─── Provided material
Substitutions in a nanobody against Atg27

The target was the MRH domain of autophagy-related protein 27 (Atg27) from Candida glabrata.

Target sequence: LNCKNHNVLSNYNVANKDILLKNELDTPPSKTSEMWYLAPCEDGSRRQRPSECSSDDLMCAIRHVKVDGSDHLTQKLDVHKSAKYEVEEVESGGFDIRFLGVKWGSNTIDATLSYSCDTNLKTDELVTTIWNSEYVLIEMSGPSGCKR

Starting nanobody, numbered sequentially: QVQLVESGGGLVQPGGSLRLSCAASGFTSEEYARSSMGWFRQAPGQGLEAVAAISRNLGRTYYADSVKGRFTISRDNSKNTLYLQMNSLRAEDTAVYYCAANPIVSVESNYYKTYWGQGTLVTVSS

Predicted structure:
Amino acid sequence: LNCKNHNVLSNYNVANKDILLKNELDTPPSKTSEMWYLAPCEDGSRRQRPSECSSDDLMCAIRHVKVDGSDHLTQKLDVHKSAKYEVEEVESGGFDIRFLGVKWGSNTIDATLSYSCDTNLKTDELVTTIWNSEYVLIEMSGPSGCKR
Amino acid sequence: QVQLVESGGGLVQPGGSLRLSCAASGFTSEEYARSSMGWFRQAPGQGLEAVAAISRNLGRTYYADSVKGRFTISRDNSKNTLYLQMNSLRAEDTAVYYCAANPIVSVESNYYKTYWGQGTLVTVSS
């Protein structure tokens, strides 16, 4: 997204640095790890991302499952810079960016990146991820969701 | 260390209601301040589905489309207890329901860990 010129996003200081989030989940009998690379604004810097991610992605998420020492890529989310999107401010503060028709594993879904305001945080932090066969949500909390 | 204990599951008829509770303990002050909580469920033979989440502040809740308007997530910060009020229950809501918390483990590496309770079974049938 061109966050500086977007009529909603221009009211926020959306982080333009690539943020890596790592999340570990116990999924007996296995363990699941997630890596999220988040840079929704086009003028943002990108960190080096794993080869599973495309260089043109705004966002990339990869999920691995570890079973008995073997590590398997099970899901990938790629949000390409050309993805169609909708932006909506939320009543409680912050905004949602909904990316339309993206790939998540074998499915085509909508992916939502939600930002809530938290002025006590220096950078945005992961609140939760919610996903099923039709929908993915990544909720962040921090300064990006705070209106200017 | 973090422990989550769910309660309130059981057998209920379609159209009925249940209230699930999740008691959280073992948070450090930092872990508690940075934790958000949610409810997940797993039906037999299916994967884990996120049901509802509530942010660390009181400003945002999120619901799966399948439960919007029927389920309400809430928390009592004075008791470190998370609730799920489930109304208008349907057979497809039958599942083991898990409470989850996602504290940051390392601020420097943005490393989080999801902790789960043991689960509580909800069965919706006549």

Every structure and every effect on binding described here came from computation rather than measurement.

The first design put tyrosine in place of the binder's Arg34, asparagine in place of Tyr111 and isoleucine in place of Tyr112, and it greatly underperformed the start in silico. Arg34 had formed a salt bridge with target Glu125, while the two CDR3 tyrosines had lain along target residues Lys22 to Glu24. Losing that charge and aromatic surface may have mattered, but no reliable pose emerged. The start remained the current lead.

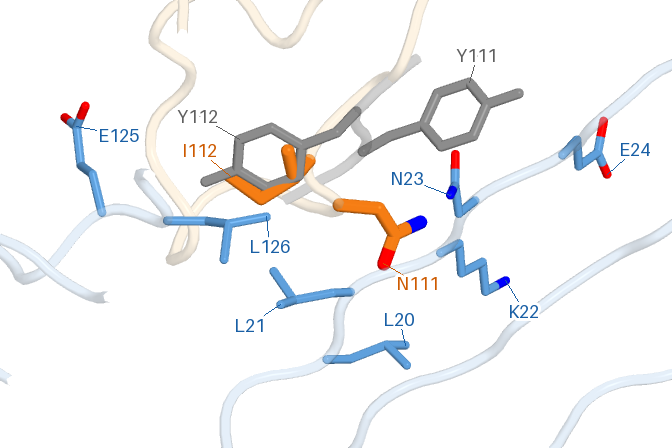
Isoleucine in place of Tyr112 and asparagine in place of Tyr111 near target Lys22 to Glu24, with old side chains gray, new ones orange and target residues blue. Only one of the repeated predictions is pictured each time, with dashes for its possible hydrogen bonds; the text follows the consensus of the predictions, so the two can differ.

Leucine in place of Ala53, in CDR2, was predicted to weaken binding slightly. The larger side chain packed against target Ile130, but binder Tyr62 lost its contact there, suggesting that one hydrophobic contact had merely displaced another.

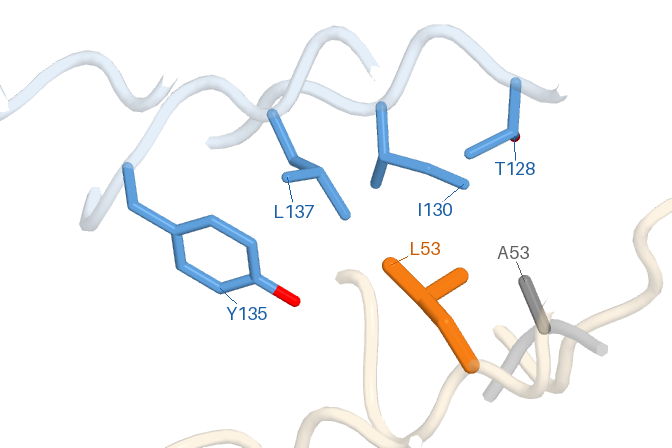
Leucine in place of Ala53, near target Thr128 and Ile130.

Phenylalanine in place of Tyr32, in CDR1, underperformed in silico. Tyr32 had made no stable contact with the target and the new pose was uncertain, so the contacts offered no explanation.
──────
### Exercise prompt
Gather each line of the listing that holds the string "LNCKNHNVLSNYNVANKDILLKNELDTPPSKTSEMWYLAPCEDGSRRQRPSECSSDDLMCAIRHVKVDGSDHLTQKLDVHKSAKYEVEEVESGGFDIRFLGVKWGSNTIDATLSYSCDTNLKTDELVTTIWNSEYVLIEMSGPSGCKR".

### Response for this exercise
Target sequence: LNCKNHNVLSNYNVANKDILLKNELDTPPSKTSEMWYLAPCEDGSRRQRPSECSSDDLMCAIRHVKVDGSDHLTQKLDVHKSAKYEVEEVESGGFDIRFLGVKWGSNTIDATLSYSCDTNLKTDELVTTIWNSEYVLIEMSGPSGCKR
Amino acid sequence: LNCKNHNVLSNYNVANKDILLKNELDTPPSKTSEMWYLAPCEDGSRRQRPSECSSDDLMCAIRHVKVDGSDHLTQKLDVHKSAKYEVEEVESGGFDIRFLGVKWGSNTIDATLSYSCDTNLKTDELVTTIWNSEYVLIEMSGPSGCKR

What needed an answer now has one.